# YOUR ASSIGNMENT
The answer should consist of each line below that contains the word "MNKFELVSVEEVLAKMPKSIHQHVELVKEQMRENIQHGYKFNDLYVLFEPWDKTLMVQCVEGKGLNSEFVEALYKAAINNGFEYIQFVTPHKGLHRMVKELKPERVEYRYICKLSEVNL".

═════ RECORDED DATA

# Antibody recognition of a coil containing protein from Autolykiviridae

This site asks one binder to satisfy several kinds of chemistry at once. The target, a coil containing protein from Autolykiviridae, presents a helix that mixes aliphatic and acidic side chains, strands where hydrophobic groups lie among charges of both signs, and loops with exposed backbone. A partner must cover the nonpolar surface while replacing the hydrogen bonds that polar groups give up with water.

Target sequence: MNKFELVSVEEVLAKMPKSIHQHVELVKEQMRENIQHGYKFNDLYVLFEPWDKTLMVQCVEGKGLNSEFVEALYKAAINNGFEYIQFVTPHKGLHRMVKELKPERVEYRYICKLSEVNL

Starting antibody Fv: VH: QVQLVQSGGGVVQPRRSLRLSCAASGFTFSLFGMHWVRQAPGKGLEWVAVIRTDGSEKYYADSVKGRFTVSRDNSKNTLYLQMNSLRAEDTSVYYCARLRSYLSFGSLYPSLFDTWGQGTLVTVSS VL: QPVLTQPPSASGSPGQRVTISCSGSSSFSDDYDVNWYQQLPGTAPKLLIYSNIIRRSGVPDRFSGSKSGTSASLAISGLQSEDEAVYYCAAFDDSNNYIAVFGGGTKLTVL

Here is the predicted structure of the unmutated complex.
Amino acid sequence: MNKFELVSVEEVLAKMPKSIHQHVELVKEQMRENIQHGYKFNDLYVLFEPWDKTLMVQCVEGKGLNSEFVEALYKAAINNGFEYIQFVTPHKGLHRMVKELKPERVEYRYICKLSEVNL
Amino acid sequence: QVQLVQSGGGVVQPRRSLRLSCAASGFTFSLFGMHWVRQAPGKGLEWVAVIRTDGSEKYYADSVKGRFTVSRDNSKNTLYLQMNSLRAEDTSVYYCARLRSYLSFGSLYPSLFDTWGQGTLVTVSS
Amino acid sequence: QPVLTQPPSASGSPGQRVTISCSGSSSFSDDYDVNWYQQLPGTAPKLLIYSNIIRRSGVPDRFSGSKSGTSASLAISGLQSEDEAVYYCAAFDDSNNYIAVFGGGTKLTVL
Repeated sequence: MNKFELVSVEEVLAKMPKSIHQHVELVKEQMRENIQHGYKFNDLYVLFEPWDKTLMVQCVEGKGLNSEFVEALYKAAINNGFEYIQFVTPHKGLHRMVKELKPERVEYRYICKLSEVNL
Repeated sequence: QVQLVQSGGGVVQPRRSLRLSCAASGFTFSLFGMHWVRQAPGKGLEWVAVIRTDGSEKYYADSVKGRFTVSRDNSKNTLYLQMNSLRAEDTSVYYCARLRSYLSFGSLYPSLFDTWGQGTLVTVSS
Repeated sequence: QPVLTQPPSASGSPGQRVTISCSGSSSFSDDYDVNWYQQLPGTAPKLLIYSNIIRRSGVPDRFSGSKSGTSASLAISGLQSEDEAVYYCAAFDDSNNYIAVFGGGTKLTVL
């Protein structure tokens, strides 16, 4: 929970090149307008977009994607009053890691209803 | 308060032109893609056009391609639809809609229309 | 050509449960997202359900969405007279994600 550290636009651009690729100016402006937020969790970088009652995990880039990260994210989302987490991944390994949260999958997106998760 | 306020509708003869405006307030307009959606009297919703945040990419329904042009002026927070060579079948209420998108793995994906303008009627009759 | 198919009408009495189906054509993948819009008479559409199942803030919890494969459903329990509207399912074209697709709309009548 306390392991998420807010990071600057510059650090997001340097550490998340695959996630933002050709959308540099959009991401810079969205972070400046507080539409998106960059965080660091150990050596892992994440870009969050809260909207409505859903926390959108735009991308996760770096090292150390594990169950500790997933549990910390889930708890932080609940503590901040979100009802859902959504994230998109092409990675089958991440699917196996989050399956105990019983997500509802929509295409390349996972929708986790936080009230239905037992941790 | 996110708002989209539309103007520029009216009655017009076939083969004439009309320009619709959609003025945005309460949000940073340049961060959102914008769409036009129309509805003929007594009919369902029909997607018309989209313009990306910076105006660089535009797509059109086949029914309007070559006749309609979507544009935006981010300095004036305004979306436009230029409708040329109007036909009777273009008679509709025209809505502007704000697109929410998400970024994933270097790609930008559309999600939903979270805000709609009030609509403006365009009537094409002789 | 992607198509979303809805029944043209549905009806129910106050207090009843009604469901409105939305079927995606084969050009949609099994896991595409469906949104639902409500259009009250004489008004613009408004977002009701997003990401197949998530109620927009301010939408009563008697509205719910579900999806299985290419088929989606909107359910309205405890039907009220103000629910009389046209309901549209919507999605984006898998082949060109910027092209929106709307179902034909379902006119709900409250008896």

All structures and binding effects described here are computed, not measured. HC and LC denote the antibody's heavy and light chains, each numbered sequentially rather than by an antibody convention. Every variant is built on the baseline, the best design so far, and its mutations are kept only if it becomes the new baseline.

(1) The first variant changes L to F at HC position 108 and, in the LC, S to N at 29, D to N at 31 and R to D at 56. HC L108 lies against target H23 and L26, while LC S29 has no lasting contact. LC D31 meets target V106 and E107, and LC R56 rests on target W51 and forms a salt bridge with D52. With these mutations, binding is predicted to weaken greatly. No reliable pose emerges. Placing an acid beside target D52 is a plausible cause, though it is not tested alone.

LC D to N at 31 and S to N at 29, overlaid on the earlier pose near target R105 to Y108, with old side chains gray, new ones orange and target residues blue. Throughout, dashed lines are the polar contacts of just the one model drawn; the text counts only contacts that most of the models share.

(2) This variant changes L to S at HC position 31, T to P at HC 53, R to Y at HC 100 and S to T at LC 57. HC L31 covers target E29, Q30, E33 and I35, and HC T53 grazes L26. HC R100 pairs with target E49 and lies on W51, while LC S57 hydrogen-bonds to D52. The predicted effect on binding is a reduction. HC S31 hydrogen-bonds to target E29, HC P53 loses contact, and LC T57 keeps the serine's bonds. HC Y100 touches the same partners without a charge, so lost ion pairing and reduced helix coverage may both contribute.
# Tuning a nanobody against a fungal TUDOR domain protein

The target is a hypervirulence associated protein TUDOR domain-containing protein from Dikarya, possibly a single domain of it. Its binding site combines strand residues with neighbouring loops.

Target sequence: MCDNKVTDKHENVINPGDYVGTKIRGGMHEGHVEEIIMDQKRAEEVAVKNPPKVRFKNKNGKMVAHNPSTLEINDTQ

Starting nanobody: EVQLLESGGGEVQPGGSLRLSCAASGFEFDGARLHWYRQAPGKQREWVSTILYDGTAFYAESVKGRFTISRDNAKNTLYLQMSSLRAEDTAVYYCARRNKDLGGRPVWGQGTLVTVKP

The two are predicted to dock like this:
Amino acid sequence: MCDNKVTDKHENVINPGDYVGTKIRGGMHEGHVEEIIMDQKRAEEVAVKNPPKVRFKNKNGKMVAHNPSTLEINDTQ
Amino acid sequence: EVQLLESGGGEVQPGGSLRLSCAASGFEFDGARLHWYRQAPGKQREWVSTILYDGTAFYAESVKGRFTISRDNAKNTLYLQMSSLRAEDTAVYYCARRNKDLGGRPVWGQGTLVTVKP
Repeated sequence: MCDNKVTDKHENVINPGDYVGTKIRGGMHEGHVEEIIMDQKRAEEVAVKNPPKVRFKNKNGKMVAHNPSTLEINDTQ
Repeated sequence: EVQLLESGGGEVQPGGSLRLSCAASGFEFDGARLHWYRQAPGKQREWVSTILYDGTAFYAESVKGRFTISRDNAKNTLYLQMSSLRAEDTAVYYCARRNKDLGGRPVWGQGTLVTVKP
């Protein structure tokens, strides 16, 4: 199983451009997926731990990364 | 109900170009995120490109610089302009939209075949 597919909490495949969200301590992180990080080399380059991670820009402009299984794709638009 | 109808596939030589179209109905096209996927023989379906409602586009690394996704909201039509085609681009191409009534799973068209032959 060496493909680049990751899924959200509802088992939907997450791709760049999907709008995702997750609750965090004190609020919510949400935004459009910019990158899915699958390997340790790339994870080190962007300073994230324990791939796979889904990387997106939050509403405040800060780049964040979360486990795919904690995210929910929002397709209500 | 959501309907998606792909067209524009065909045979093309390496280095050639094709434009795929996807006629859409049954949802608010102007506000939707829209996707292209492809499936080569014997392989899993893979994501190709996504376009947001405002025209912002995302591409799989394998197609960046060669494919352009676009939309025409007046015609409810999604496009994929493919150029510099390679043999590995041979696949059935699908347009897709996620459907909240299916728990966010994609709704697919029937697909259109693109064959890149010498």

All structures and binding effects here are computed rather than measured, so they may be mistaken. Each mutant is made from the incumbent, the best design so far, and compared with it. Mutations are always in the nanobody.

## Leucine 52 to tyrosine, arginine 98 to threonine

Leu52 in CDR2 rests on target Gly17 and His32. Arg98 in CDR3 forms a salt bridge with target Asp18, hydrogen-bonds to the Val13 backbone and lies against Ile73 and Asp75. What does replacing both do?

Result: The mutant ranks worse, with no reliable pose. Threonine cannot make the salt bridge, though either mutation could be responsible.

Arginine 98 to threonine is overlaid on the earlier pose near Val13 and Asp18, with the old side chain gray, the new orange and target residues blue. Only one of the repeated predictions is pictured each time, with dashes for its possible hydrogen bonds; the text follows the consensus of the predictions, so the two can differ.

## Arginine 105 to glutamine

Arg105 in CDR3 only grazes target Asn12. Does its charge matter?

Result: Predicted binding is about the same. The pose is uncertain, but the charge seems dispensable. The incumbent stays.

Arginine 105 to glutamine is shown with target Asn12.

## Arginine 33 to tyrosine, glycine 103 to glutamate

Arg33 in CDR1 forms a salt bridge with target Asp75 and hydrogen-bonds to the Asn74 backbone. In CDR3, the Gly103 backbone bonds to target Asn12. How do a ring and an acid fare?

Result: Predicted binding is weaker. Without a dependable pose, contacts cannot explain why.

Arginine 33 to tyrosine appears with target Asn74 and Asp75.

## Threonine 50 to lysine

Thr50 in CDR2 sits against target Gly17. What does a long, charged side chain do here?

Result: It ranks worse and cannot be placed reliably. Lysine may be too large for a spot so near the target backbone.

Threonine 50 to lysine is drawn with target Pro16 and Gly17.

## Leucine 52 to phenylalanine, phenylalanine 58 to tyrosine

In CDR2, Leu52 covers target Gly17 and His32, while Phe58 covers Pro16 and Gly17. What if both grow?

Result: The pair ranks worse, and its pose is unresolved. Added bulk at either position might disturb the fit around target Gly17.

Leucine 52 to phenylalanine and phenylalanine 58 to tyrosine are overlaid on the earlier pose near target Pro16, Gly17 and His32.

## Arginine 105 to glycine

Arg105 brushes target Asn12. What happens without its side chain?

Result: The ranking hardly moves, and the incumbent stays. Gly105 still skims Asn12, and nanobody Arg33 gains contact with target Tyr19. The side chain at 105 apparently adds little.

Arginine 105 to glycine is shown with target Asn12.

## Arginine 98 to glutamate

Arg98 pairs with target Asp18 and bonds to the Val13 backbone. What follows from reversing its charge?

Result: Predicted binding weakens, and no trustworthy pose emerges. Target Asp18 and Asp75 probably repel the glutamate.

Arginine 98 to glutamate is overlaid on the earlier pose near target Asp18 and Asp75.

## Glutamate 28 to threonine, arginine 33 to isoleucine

══════════

# TASK ANSWER
Target sequence: MNKFELVSVEEVLAKMPKSIHQHVELVKEQMRENIQHGYKFNDLYVLFEPWDKTLMVQCVEGKGLNSEFVEALYKAAINNGFEYIQFVTPHKGLHRMVKELKPERVEYRYICKLSEVNL
Amino acid sequence: MNKFELVSVEEVLAKMPKSIHQHVELVKEQMRENIQHGYKFNDLYVLFEPWDKTLMVQCVEGKGLNSEFVEALYKAAINNGFEYIQFVTPHKGLHRMVKELKPERVEYRYICKLSEVNL
Repeated sequence: MNKFELVSVEEVLAKMPKSIHQHVELVKEQMRENIQHGYKFNDLYVLFEPWDKTLMVQCVEGKGLNSEFVEALYKAAINNGFEYIQFVTPHKGLHRMVKELKPERVEYRYICKLSEVNL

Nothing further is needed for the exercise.